TASK —
The answer should be each line from the entries below that has the word "MDANDIFKGMEGIRKEYLINILEQGEKIKTLFLDGNIQNHLPEIRTFAHQISGSGSSYGFEFITEAGRSISSGVKNEEYQDTLKIIQNLLVKIKETVKTL" in it.

EXERCISE MATERIAL —
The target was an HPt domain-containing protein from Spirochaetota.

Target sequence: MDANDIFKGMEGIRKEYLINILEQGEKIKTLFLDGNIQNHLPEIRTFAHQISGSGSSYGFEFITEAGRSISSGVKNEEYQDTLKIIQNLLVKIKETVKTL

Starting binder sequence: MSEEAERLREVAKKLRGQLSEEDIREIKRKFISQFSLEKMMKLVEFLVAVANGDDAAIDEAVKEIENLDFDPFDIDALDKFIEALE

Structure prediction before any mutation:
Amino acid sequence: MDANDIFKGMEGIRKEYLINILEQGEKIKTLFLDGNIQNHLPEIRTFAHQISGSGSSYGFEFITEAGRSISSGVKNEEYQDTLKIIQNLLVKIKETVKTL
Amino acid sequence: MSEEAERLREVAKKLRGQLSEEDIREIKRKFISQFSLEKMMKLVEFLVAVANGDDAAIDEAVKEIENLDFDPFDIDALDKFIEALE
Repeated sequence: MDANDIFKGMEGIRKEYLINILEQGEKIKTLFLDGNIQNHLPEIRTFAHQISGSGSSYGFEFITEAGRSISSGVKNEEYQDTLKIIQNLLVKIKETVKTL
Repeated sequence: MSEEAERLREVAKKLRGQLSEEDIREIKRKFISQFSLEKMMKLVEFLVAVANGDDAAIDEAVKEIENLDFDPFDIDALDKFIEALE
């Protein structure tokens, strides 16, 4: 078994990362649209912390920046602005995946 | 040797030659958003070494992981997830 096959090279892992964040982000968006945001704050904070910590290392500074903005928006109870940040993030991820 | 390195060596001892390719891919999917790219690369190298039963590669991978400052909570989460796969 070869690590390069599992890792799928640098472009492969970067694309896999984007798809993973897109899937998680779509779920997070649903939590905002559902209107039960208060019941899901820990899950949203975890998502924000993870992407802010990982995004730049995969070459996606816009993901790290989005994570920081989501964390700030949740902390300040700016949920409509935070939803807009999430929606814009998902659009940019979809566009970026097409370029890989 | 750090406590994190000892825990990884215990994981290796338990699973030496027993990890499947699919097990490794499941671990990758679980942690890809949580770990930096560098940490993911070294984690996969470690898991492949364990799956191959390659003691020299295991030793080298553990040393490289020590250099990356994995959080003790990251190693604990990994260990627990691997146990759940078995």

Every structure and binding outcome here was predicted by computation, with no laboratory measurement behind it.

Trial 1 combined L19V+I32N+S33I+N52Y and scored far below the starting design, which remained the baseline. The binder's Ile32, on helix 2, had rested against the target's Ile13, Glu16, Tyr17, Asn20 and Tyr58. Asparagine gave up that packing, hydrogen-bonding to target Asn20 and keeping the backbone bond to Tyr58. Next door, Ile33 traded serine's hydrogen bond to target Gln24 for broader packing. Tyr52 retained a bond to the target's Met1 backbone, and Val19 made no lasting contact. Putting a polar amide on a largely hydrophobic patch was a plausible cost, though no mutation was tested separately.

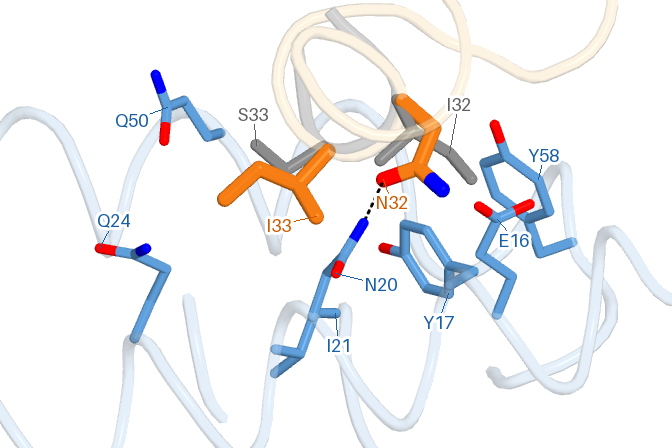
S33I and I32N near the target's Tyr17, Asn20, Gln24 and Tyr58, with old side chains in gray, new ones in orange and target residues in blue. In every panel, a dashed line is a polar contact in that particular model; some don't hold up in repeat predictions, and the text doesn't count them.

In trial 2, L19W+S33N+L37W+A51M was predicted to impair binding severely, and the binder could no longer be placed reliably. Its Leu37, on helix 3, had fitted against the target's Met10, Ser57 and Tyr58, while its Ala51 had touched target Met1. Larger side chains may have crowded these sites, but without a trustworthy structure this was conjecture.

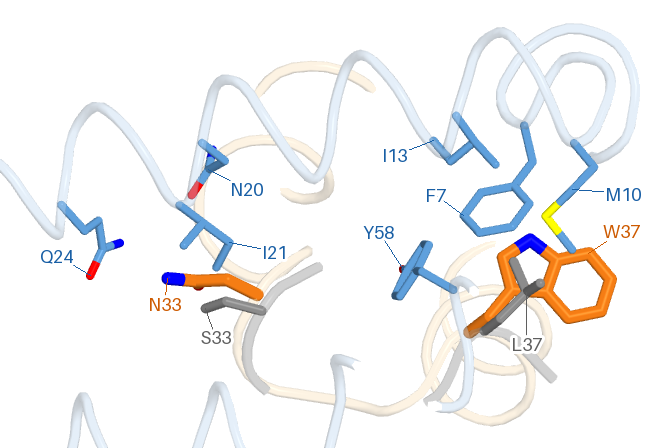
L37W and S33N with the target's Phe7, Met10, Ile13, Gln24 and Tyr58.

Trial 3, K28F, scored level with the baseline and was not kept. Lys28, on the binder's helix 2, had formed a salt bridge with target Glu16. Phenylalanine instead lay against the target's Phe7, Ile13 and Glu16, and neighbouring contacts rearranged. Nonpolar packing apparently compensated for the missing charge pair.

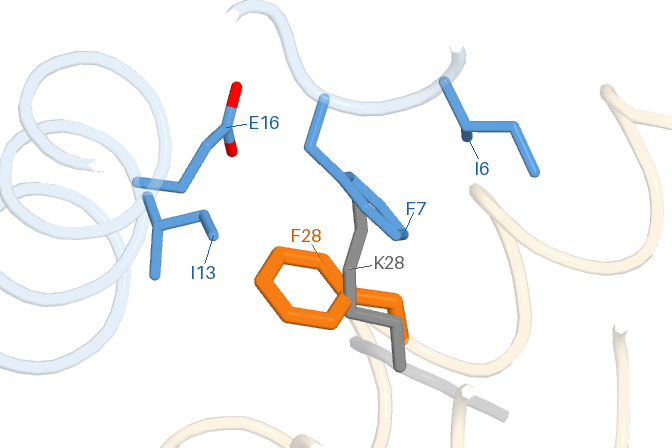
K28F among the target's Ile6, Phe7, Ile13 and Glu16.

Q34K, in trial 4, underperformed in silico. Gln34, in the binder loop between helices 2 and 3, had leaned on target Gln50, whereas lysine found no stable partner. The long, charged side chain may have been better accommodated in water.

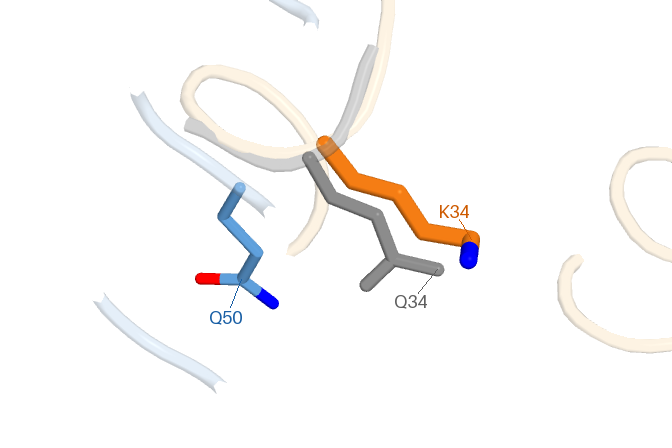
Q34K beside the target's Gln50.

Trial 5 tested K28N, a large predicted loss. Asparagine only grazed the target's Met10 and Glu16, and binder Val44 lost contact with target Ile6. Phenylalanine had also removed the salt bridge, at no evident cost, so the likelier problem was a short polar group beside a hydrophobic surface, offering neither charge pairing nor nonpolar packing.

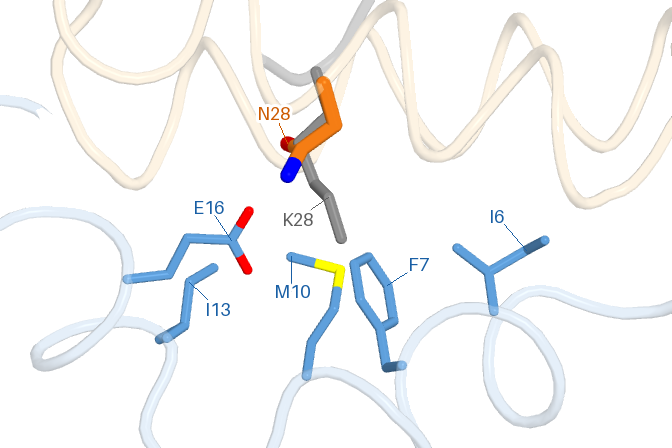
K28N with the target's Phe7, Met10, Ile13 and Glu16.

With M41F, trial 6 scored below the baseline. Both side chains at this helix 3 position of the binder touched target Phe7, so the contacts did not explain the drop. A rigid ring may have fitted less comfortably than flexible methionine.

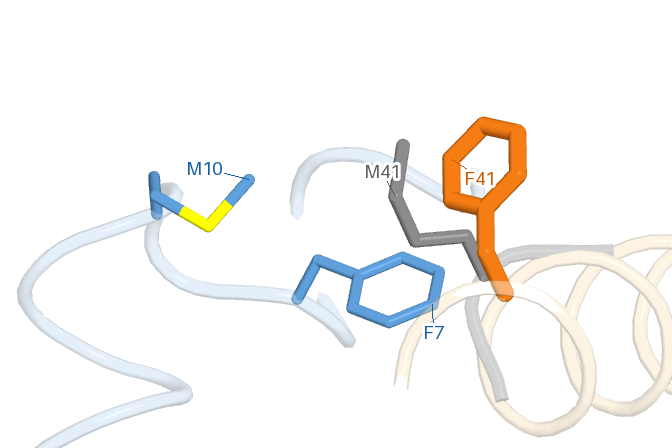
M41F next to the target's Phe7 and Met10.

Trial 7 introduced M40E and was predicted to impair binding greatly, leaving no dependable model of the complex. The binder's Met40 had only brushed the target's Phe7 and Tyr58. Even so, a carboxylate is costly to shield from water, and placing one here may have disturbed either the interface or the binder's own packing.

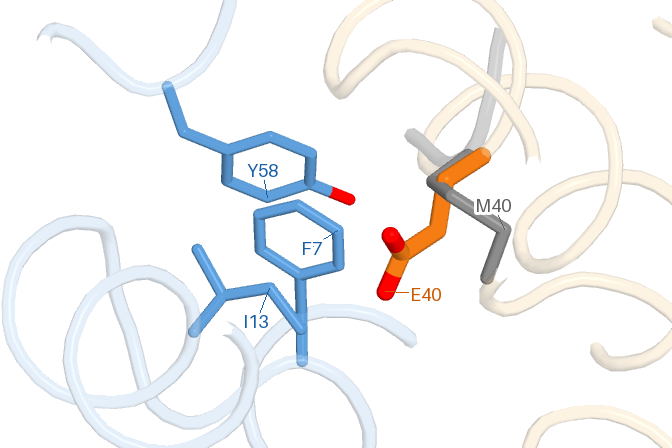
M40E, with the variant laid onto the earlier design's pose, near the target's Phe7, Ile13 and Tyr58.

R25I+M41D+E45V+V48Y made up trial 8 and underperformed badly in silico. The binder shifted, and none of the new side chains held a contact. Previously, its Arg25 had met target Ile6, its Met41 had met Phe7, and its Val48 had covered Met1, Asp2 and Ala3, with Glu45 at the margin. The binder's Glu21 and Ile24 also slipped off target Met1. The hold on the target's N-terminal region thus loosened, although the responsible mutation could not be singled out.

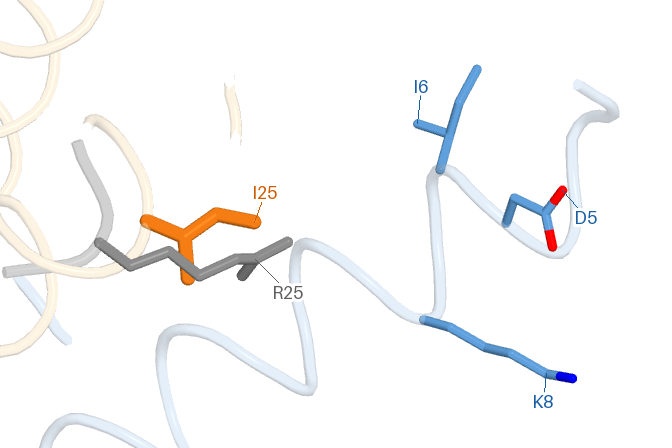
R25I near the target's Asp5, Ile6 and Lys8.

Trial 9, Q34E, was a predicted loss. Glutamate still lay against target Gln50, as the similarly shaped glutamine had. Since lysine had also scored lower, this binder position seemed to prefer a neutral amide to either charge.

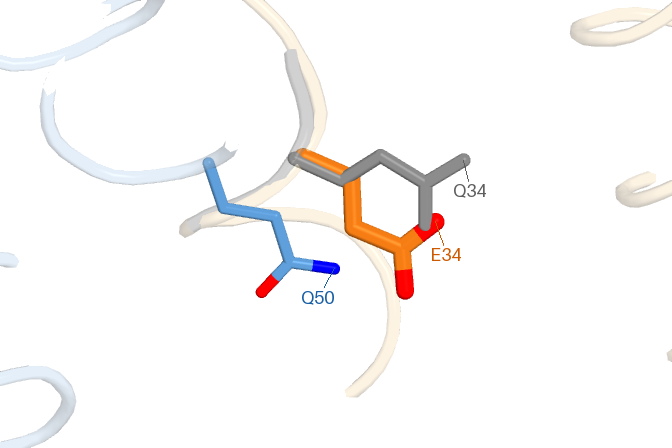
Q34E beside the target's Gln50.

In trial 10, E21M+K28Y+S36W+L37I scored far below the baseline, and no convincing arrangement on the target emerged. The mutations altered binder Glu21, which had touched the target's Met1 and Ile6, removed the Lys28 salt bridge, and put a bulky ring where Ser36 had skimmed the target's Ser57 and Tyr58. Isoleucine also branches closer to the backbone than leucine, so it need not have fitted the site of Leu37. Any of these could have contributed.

YOUR SOLUTION —
Target sequence: MDANDIFKGMEGIRKEYLINILEQGEKIKTLFLDGNIQNHLPEIRTFAHQISGSGSSYGFEFITEAGRSISSGVKNEEYQDTLKIIQNLLVKIKETVKTL
Amino acid sequence: MDANDIFKGMEGIRKEYLINILEQGEKIKTLFLDGNIQNHLPEIRTFAHQISGSGSSYGFEFITEAGRSISSGVKNEEYQDTLKIIQNLLVKIKETVKTL
Repeated sequence: MDANDIFKGMEGIRKEYLINILEQGEKIKTLFLDGNIQNHLPEIRTFAHQISGSGSSYGFEFITEAGRSISSGVKNEEYQDTLKIIQNLLVKIKETVKTL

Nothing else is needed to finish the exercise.